What is required:
Write the entries out again in full and unchanged, dropping every image.

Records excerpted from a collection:
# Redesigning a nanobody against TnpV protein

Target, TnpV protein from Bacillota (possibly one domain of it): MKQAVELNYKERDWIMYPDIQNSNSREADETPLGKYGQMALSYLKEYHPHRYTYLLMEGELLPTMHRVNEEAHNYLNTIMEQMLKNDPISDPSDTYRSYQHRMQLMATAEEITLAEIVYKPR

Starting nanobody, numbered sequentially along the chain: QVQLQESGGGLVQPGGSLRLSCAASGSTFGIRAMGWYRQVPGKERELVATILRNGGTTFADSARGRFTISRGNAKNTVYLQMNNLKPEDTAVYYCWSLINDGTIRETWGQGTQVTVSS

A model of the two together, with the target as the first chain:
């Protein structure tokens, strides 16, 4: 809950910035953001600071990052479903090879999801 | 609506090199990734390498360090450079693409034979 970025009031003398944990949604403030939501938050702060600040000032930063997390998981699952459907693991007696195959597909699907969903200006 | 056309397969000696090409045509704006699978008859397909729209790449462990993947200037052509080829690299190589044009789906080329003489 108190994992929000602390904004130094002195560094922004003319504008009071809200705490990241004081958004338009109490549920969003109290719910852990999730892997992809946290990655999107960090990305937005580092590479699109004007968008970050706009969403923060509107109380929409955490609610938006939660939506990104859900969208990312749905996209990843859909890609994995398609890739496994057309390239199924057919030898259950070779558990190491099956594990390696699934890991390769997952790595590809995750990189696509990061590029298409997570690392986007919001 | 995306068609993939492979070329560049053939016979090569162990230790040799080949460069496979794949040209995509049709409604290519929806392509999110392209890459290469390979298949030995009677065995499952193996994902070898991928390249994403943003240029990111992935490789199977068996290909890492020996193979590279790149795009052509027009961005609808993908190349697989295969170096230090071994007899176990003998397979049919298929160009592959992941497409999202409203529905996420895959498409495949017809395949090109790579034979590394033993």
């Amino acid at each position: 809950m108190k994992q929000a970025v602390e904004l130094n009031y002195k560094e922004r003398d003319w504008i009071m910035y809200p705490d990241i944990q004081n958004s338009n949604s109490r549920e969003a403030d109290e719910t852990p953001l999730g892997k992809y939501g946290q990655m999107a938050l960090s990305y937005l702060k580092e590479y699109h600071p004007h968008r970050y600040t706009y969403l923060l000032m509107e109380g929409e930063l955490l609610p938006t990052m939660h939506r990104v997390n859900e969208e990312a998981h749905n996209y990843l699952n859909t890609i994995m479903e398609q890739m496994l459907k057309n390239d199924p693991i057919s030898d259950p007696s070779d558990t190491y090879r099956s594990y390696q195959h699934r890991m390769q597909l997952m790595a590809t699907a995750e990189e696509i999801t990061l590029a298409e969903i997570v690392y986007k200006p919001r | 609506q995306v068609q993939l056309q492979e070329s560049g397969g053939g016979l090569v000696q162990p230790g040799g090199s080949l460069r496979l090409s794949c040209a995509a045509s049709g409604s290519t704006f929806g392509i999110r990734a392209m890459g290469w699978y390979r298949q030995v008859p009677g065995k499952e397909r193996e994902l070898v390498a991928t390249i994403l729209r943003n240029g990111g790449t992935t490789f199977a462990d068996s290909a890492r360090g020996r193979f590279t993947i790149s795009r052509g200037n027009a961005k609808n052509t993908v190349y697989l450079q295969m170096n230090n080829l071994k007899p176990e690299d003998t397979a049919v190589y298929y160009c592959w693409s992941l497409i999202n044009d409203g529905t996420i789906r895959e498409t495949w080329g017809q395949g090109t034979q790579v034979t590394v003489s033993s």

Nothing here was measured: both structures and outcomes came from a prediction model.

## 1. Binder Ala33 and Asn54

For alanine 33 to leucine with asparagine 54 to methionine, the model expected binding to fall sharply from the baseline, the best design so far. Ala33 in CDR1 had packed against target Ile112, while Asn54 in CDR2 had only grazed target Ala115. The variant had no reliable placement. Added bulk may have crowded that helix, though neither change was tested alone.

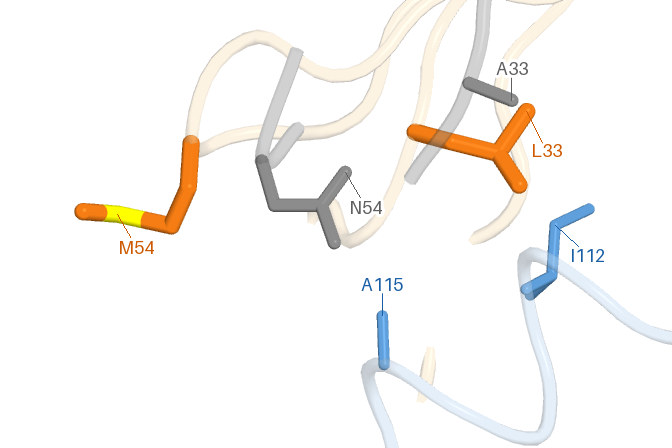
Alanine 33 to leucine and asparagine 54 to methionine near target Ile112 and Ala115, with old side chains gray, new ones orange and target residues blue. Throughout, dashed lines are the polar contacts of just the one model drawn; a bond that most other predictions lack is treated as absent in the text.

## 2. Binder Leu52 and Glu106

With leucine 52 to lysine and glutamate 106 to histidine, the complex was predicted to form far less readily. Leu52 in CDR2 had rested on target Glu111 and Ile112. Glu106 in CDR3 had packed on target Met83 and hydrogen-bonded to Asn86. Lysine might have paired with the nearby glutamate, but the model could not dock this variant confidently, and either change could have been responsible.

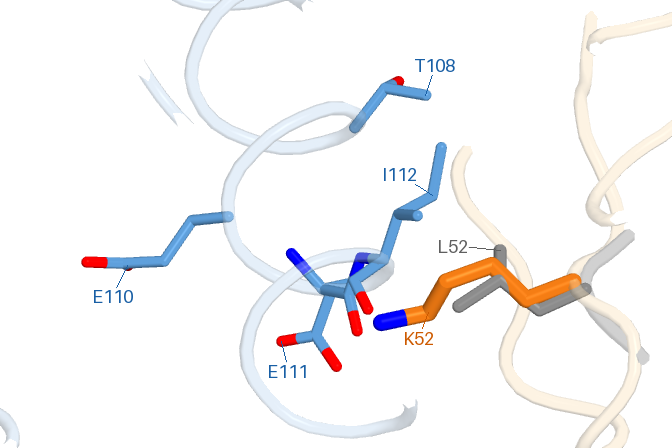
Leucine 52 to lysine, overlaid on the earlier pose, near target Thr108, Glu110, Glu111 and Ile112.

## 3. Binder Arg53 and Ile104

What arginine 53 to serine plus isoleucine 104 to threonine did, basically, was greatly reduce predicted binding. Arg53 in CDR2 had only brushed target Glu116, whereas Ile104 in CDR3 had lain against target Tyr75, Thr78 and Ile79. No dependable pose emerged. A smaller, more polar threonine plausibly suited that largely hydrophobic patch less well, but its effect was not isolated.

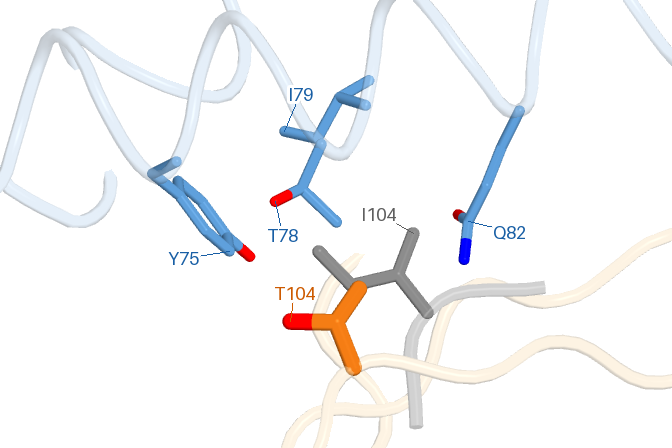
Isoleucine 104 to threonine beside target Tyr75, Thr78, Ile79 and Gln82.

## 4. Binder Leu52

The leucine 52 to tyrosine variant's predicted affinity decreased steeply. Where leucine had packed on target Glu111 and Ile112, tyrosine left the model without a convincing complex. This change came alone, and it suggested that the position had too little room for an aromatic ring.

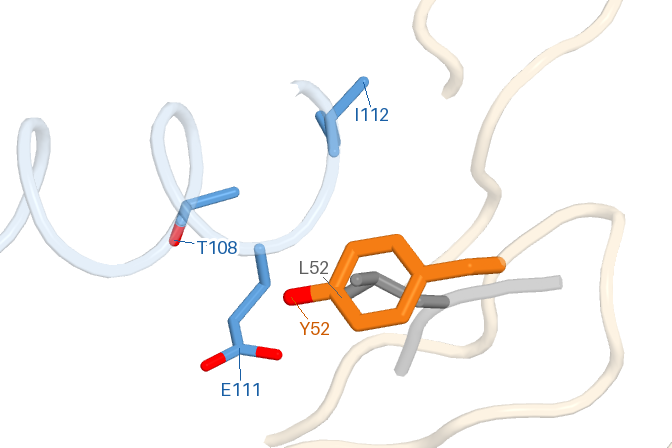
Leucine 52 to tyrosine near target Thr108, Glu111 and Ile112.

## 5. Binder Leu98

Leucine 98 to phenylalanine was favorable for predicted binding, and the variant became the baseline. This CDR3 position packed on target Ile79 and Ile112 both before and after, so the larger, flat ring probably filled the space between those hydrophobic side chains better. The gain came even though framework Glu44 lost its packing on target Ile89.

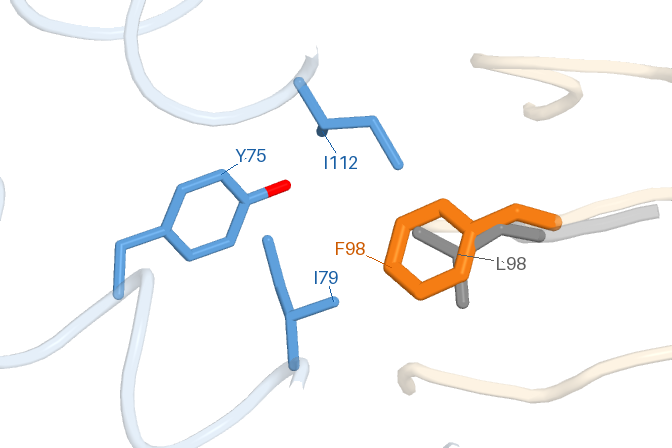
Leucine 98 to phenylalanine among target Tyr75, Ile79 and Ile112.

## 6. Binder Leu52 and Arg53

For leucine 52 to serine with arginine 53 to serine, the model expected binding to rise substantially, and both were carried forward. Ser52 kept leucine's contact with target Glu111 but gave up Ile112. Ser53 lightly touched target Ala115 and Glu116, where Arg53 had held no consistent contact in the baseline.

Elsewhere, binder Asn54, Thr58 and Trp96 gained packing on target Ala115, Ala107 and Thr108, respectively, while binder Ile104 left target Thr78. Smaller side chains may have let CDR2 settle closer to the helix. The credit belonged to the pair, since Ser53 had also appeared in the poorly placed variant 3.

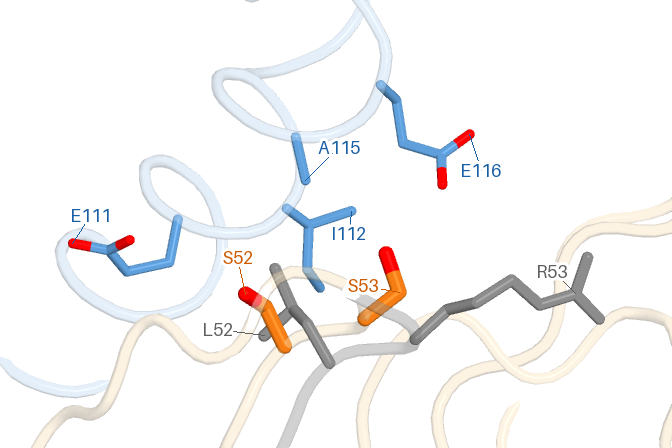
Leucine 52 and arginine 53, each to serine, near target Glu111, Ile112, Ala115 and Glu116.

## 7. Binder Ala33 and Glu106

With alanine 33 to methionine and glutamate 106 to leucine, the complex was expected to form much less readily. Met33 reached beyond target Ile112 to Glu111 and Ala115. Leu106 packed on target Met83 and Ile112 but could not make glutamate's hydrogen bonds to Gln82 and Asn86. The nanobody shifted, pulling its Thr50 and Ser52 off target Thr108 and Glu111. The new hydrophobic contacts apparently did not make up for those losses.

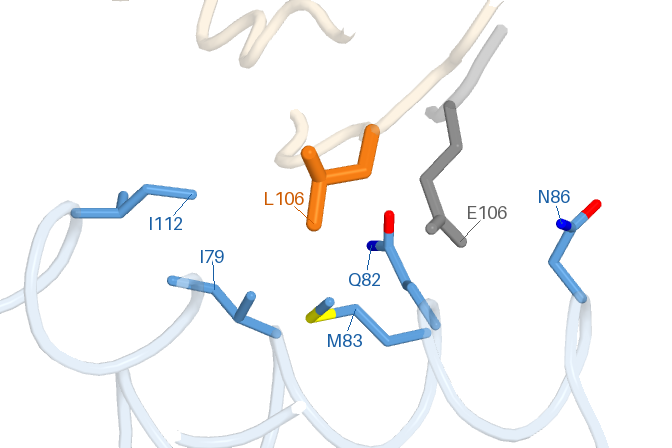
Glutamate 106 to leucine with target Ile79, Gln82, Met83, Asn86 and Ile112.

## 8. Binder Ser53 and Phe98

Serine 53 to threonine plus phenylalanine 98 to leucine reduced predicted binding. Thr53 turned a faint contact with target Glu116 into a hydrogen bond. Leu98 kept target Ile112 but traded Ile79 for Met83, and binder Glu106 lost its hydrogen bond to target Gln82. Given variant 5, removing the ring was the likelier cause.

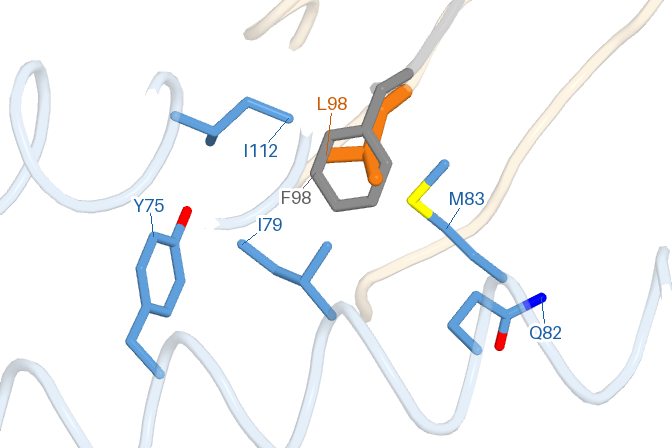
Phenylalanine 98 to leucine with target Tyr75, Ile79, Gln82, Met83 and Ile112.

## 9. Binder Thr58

Result of the task:
# Redesigning a nanobody against TnpV protein

Target, TnpV protein from Bacillota (possibly one domain of it): MKQAVELNYKERDWIMYPDIQNSNSREADETPLGKYGQMALSYLKEYHPHRYTYLLMEGELLPTMHRVNEEAHNYLNTIMEQMLKNDPISDPSDTYRSYQHRMQLMATAEEITLAEIVYKPR

Starting nanobody, numbered sequentially along the chain: QVQLQESGGGLVQPGGSLRLSCAASGSTFGIRAMGWYRQVPGKERELVATILRNGGTTFADSARGRFTISRGNAKNTVYLQMNNLKPEDTAVYYCWSLINDGTIRETWGQGTQVTVSS

A model of the two together, with the target as the first chain:
């Protein structure tokens, strides 16, 4: 809950910035953001600071990052479903090879999801 | 609506090199990734390498360090450079693409034979 970025009031003398944990949604403030939501938050702060600040000032930063997390998981699952459907693991007696195959597909699907969903200006 | 056309397969000696090409045509704006699978008859397909729209790449462990993947200037052509080829690299190589044009789906080329003489 108190994992929000602390904004130094002195560094922004003319504008009071809200705490990241004081958004338009109490549920969003109290719910852990999730892997992809946290990655999107960090990305937005580092590479699109004007968008970050706009969403923060509107109380929409955490609610938006939660939506990104859900969208990312749905996209990843859909890609994995398609890739496994057309390239199924057919030898259950070779558990190491099956594990390696699934890991390769997952790595590809995750990189696509990061590029298409997570690392986007919001 | 995306068609993939492979070329560049053939016979090569162990230790040799080949460069496979794949040209995509049709409604290519929806392509999110392209890459290469390979298949030995009677065995499952193996994902070898991928390249994403943003240029990111992935490789199977068996290909890492020996193979590279790149795009052509027009961005609808993908190349697989295969170096230090071994007899176990003998397979049919298929160009592959992941497409999202409203529905996420895959498409495949017809395949090109790579034979590394033993």
């Amino acid at each position: 809950m108190k994992q929000a970025v602390e904004l130094n009031y002195k560094e922004r003398d003319w504008i009071m910035y809200p705490d990241i944990q004081n958004s338009n949604s109490r549920e969003a403030d109290e719910t852990p953001l999730g892997k992809y939501g946290q990655m999107a938050l960090s990305y937005l702060k580092e590479y699109h600071p004007h968008r970050y600040t706009y969403l923060l000032m509107e109380g929409e930063l955490l609610p938006t990052m939660h939506r990104v997390n859900e969208e990312a998981h749905n996209y990843l699952n859909t890609i994995m479903e398609q890739m496994l459907k057309n390239d199924p693991i057919s030898d259950p007696s070779d558990t190491y090879r099956s594990y390696q195959h699934r890991m390769q597909l997952m790595a590809t699907a995750e990189e696509i999801t990061l590029a298409e969903i997570v690392y986007k200006p919001r | 609506q995306v068609q993939l056309q492979e070329s560049g397969g053939g016979l090569v000696q162990p230790g040799g090199s080949l460069r496979l090409s794949c040209a995509a045509s049709g409604s290519t704006f929806g392509i999110r990734a392209m890459g290469w699978y390979r298949q030995v008859p009677g065995k499952e397909r193996e994902l070898v390498a991928t390249i994403l729209r943003n240029g990111g790449t992935t490789f199977a462990d068996s290909a890492r360090g020996r193979f590279t993947i790149s795009r052509g200037n027009a961005k609808n052509t993908v190349y697989l450079q295969m170096n230090n080829l071994k007899p176990e690299d003998t397979a049919v190589y298929y160009c592959w693409s992941l497409i999202n044009d409203g529905t996420i789906r895959e498409t495949w080329g017809q395949g090109t034979q790579v034979t590394v003489s033993s």

Nothing here was measured: both structures and outcomes came from a prediction model.

## 1. Binder Ala33 and Asn54

For alanine 33 to leucine with asparagine 54 to methionine, the model expected binding to fall sharply from the baseline, the best design so far. Ala33 in CDR1 had packed against target Ile112, while Asn54 in CDR2 had only grazed target Ala115. The variant had no reliable placement. Added bulk may have crowded that helix, though neither change was tested alone.

Alanine 33 to leucine and asparagine 54 to methionine near target Ile112 and Ala115, with old side chains gray, new ones orange and target residues blue. Throughout, dashed lines are the polar contacts of just the one model drawn; a bond that most other predictions lack is treated as absent in the text.

## 2. Binder Leu52 and Glu106

With leucine 52 to lysine and glutamate 106 to histidine, the complex was predicted to form far less readily. Leu52 in CDR2 had rested on target Glu111 and Ile112. Glu106 in CDR3 had packed on target Met83 and hydrogen-bonded to Asn86. Lysine might have paired with the nearby glutamate, but the model could not dock this variant confidently, and either change could have been responsible.

Leucine 52 to lysine, overlaid on the earlier pose, near target Thr108, Glu110, Glu111 and Ile112.

## 3. Binder Arg53 and Ile104

What arginine 53 to serine plus isoleucine 104 to threonine did, basically, was greatly reduce predicted binding. Arg53 in CDR2 had only brushed target Glu116, whereas Ile104 in CDR3 had lain against target Tyr75, Thr78 and Ile79. No dependable pose emerged. A smaller, more polar threonine plausibly suited that largely hydrophobic patch less well, but its effect was not isolated.

Isoleucine 104 to threonine beside target Tyr75, Thr78, Ile79 and Gln82.

## 4. Binder Leu52

The leucine 52 to tyrosine variant's predicted affinity decreased steeply. Where leucine had packed on target Glu111 and Ile112, tyrosine left the model without a convincing complex. This change came alone, and it suggested that the position had too little room for an aromatic ring.

Leucine 52 to tyrosine near target Thr108, Glu111 and Ile112.

## 5. Binder Leu98

Leucine 98 to phenylalanine was favorable for predicted binding, and the variant became the baseline. This CDR3 position packed on target Ile79 and Ile112 both before and after, so the larger, flat ring probably filled the space between those hydrophobic side chains better. The gain came even though framework Glu44 lost its packing on target Ile89.

Leucine 98 to phenylalanine among target Tyr75, Ile79 and Ile112.

## 6. Binder Leu52 and Arg53

For leucine 52 to serine with arginine 53 to serine, the model expected binding to rise substantially, and both were carried forward. Ser52 kept leucine's contact with target Glu111 but gave up Ile112. Ser53 lightly touched target Ala115 and Glu116, where Arg53 had held no consistent contact in the baseline.

Elsewhere, binder Asn54, Thr58 and Trp96 gained packing on target Ala115, Ala107 and Thr108, respectively, while binder Ile104 left target Thr78. Smaller side chains may have let CDR2 settle closer to the helix. The credit belonged to the pair, since Ser53 had also appeared in the poorly placed variant 3.

Leucine 52 and arginine 53, each to serine, near target Glu111, Ile112, Ala115 and Glu116.

## 7. Binder Ala33 and Glu106

With alanine 33 to methionine and glutamate 106 to leucine, the complex was expected to form much less readily. Met33 reached beyond target Ile112 to Glu111 and Ala115. Leu106 packed on target Met83 and Ile112 but could not make glutamate's hydrogen bonds to Gln82 and Asn86. The nanobody shifted, pulling its Thr50 and Ser52 off target Thr108 and Glu111. The new hydrophobic contacts apparently did not make up for those losses.

Glutamate 106 to leucine with target Ile79, Gln82, Met83, Asn86 and Ile112.

## 8. Binder Ser53 and Phe98

Serine 53 to threonine plus phenylalanine 98 to leucine reduced predicted binding. Thr53 turned a faint contact with target Glu116 into a hydrogen bond. Leu98 kept target Ile112 but traded Ile79 for Met83, and binder Glu106 lost its hydrogen bond to target Gln82. Given variant 5, removing the ring was the likelier cause.

Phenylalanine 98 to leucine with target Tyr75, Ile79, Gln82, Met83 and Ile112.

## 9. Binder Thr58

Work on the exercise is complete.